Within Unity, the relevant diagnostic surfaces include the standard frame debugger, memory profiler, and engine-specific debug overlays. Each one shows a different facet of what's happening. The frame debugger reveals draw call ordering and state transitions; the memory profiler shows allocation patterns; the debug overlay reveals per-system state. Bugs that resist one tool usually surrender to another - the trick is knowing which tool to reach for first.
Edge cases and pitfalls
Edge cases for this class of issue often involve specific timing: the first frame after a state change, the last frame before a transition, frames where multiple subsystems update simultaneously. Reproducing these reliably is part of what makes the bug class hard to test.

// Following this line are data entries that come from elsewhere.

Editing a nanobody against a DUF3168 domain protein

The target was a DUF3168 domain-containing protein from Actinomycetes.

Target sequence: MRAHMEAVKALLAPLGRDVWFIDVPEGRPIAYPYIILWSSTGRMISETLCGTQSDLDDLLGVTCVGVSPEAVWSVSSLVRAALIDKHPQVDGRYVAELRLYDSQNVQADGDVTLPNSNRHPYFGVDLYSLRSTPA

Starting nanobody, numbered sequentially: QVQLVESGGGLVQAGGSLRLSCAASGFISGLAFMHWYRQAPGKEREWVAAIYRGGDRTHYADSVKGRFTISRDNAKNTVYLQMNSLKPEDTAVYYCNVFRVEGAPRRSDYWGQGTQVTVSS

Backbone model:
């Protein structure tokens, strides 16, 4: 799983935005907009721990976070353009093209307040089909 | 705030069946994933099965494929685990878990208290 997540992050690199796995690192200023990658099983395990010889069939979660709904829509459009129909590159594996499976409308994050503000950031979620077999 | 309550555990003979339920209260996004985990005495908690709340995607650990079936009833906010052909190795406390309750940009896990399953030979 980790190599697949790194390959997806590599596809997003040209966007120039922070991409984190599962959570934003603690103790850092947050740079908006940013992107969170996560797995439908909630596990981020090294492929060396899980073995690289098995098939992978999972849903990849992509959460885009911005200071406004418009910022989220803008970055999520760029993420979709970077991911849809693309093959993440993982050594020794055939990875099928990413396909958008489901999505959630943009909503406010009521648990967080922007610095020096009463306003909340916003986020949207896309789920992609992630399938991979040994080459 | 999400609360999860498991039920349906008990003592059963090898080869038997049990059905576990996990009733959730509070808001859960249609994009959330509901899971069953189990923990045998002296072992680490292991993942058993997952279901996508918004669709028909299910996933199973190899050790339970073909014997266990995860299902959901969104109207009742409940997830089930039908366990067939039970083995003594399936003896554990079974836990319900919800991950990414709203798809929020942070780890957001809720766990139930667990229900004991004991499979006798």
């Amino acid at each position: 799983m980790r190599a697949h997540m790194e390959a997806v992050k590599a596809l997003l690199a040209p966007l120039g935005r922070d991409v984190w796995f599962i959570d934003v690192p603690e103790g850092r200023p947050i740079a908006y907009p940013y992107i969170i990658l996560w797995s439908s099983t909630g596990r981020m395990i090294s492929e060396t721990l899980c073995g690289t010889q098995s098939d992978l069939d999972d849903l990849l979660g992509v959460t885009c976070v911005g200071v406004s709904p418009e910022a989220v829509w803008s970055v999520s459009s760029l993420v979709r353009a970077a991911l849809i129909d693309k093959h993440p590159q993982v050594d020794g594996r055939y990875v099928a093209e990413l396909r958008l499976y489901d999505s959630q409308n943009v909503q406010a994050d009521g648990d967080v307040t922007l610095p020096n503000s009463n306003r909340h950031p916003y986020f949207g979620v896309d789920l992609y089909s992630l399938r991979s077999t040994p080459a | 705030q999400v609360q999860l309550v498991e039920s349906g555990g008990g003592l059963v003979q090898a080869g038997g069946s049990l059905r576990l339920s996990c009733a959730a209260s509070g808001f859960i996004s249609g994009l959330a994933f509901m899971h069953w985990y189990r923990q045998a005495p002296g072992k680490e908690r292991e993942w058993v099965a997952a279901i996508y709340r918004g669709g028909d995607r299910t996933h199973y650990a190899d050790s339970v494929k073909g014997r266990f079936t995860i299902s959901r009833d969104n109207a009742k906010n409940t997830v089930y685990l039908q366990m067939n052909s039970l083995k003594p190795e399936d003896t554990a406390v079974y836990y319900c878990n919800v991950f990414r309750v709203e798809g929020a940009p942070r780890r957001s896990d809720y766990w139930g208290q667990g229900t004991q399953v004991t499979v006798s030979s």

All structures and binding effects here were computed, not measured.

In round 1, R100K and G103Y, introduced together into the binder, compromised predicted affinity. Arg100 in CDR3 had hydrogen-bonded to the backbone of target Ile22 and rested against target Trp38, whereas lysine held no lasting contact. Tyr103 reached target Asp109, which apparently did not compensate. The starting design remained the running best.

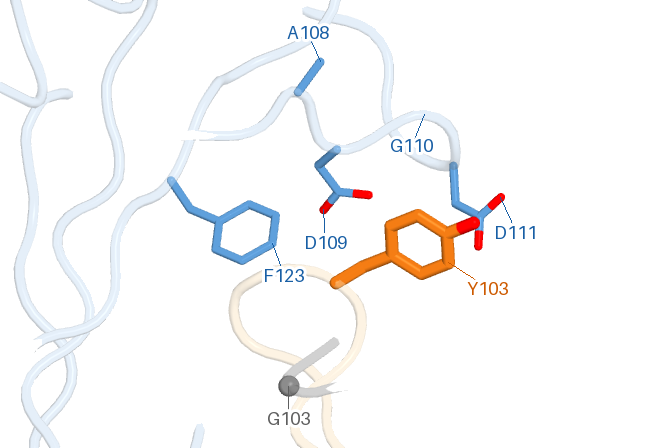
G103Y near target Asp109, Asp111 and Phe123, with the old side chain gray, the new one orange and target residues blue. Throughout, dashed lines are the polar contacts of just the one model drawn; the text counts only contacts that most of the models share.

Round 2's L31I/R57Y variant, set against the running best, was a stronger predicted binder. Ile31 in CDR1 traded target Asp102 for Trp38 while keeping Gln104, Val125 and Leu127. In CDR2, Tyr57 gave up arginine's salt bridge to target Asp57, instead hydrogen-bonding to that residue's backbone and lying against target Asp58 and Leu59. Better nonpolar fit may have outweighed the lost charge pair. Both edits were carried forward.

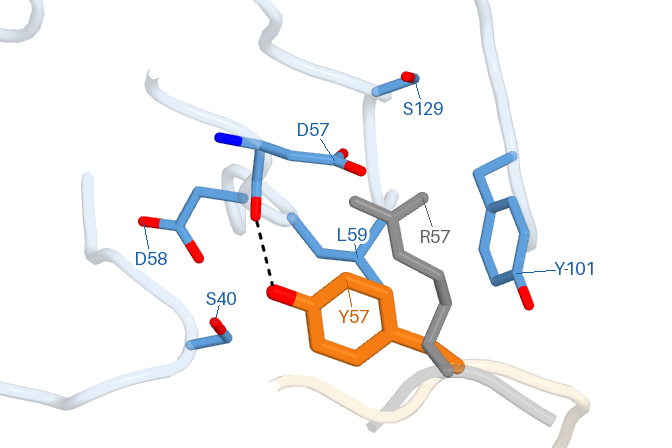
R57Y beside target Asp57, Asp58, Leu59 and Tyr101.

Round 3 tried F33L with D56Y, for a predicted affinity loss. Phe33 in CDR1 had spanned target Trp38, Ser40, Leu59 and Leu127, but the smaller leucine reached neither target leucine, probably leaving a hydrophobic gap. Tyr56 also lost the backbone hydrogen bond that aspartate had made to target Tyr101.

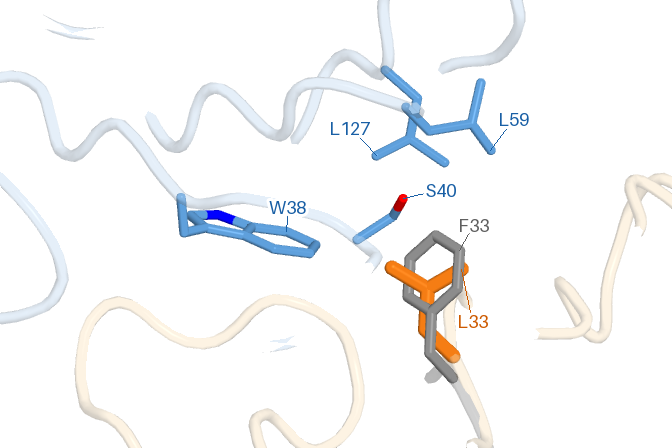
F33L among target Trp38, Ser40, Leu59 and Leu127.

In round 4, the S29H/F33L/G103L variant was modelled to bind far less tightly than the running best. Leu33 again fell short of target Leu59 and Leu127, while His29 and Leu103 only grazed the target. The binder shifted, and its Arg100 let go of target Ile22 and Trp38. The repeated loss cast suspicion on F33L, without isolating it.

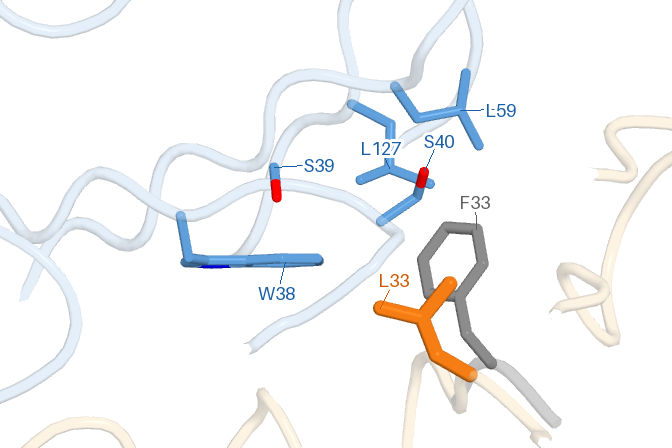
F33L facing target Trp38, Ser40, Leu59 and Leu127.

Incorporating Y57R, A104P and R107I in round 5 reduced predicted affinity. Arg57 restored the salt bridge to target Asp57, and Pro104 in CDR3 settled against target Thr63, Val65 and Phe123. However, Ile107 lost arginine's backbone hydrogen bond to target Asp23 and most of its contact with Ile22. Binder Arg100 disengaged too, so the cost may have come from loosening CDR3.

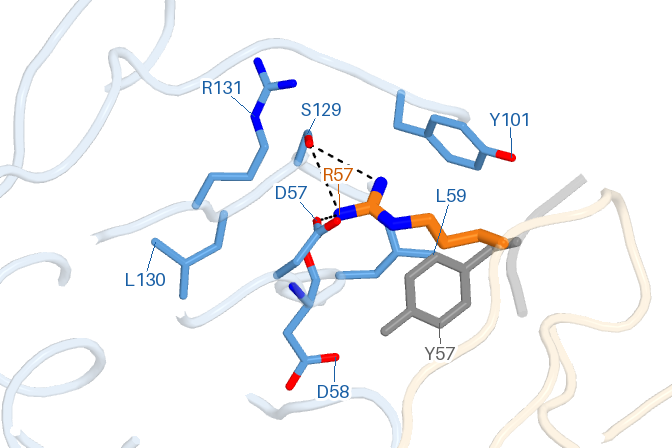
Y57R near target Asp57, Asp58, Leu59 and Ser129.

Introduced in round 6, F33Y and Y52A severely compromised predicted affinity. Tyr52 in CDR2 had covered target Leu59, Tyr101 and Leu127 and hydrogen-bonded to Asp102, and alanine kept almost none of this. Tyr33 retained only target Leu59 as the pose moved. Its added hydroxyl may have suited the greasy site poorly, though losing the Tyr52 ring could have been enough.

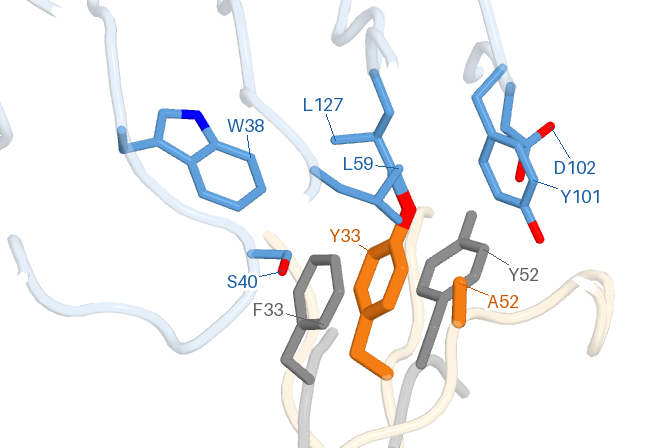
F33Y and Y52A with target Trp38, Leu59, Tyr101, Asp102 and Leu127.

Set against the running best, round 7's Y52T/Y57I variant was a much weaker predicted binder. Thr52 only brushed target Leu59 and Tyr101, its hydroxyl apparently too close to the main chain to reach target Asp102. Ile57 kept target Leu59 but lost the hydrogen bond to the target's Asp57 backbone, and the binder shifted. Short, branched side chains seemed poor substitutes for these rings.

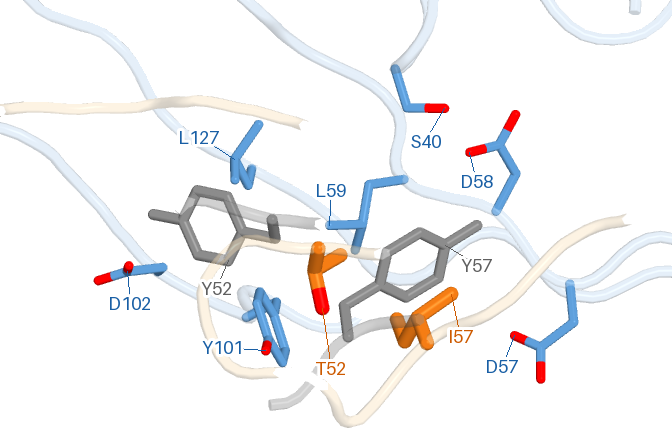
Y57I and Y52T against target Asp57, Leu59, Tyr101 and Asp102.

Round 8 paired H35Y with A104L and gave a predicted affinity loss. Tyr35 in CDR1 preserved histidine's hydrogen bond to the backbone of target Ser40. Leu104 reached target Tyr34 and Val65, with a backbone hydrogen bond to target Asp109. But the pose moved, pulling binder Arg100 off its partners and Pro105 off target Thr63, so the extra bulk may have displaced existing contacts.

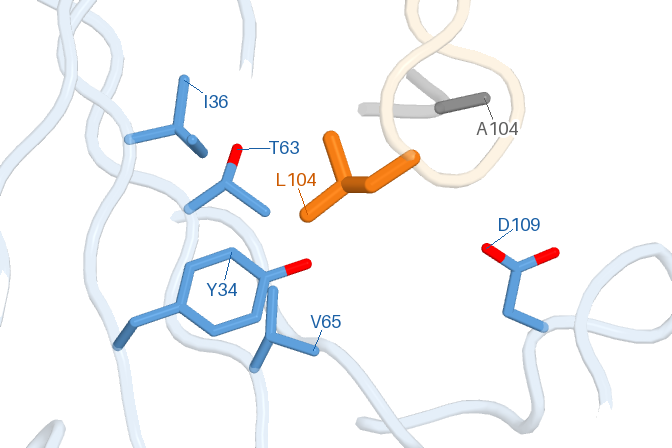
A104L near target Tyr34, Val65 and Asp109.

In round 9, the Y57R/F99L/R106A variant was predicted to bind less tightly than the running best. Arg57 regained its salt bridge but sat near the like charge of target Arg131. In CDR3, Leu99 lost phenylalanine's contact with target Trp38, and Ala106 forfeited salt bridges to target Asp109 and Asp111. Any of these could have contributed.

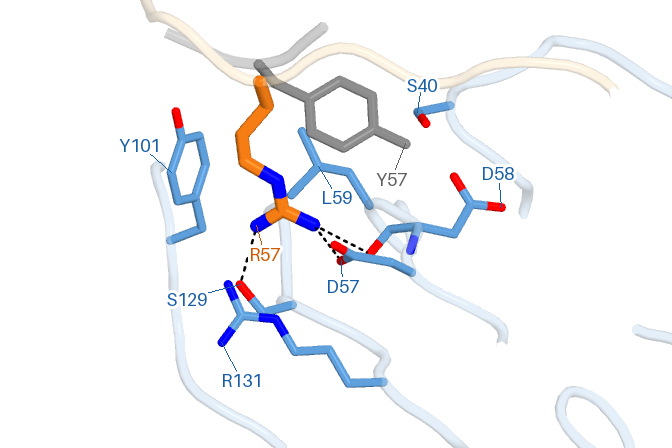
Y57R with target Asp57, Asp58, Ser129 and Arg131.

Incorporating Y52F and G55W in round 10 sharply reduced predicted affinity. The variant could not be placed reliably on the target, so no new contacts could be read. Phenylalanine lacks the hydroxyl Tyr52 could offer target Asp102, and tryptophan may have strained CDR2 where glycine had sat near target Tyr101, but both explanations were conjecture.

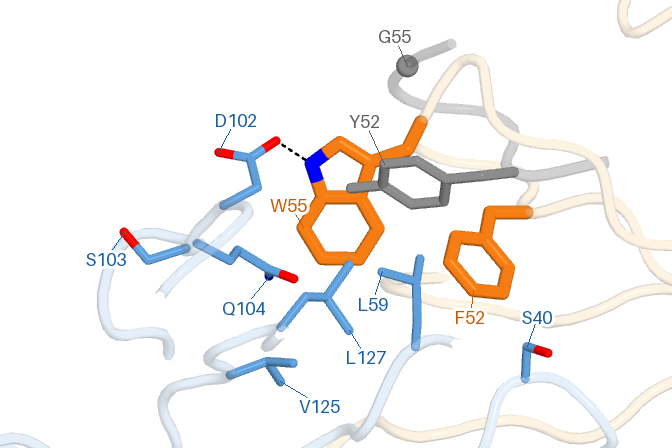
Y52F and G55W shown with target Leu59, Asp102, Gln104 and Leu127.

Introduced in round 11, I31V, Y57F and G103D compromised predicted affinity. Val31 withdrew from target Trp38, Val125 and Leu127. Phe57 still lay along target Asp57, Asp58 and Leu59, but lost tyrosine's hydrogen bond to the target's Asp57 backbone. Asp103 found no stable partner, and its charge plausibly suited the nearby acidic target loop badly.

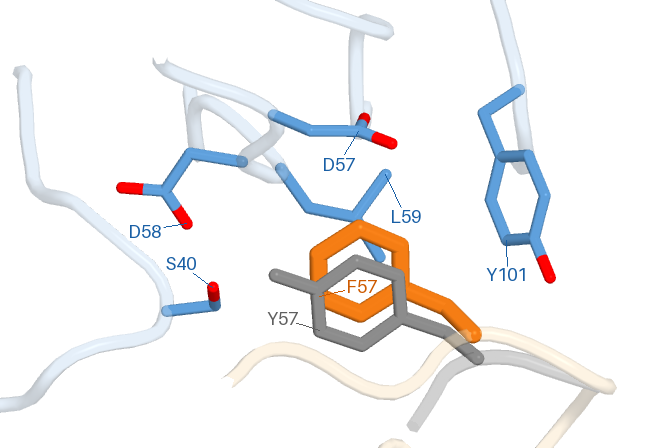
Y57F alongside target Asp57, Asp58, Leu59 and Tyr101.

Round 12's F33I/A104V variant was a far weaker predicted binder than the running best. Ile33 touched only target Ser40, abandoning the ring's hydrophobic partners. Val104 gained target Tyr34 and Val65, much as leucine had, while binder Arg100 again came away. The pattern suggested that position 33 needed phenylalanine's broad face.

When writing a regression test for this fix, focus on the boundary conditions that surfaced the original bug. Tests that exercise the happy path catch obvious regressions; tests that exercise the boundary catch the subtler regressions that look like new bugs but are really the original returning. The latter are the tests that earn their keep over the long life of the project.
Team communication
Document the fix and its rationale in the commit message or attached engineering doc. Future engineers will encounter related issues; the rationale tells them whether your fix is reusable or specific to the case at hand. Without rationale, the fix gets reverted or copied incorrectly.
If this fix touches a system several engineers work in, a short writeup in the team's engineering channel helps. Not a full design doc - a paragraph explaining what was wrong, what's fixed, and what to watch for. Future engineers encountering similar symptoms will search for the fix; making it findable is a small investment that pays back later.
“Active Targets, Position Space, and runtime pass selection — all three must agree, or vertex displacement preview-works but ship-fails.”
Build a tiny vertex-shake test scene as a smoke test for new graphs — reveals active-target misconfig instantly.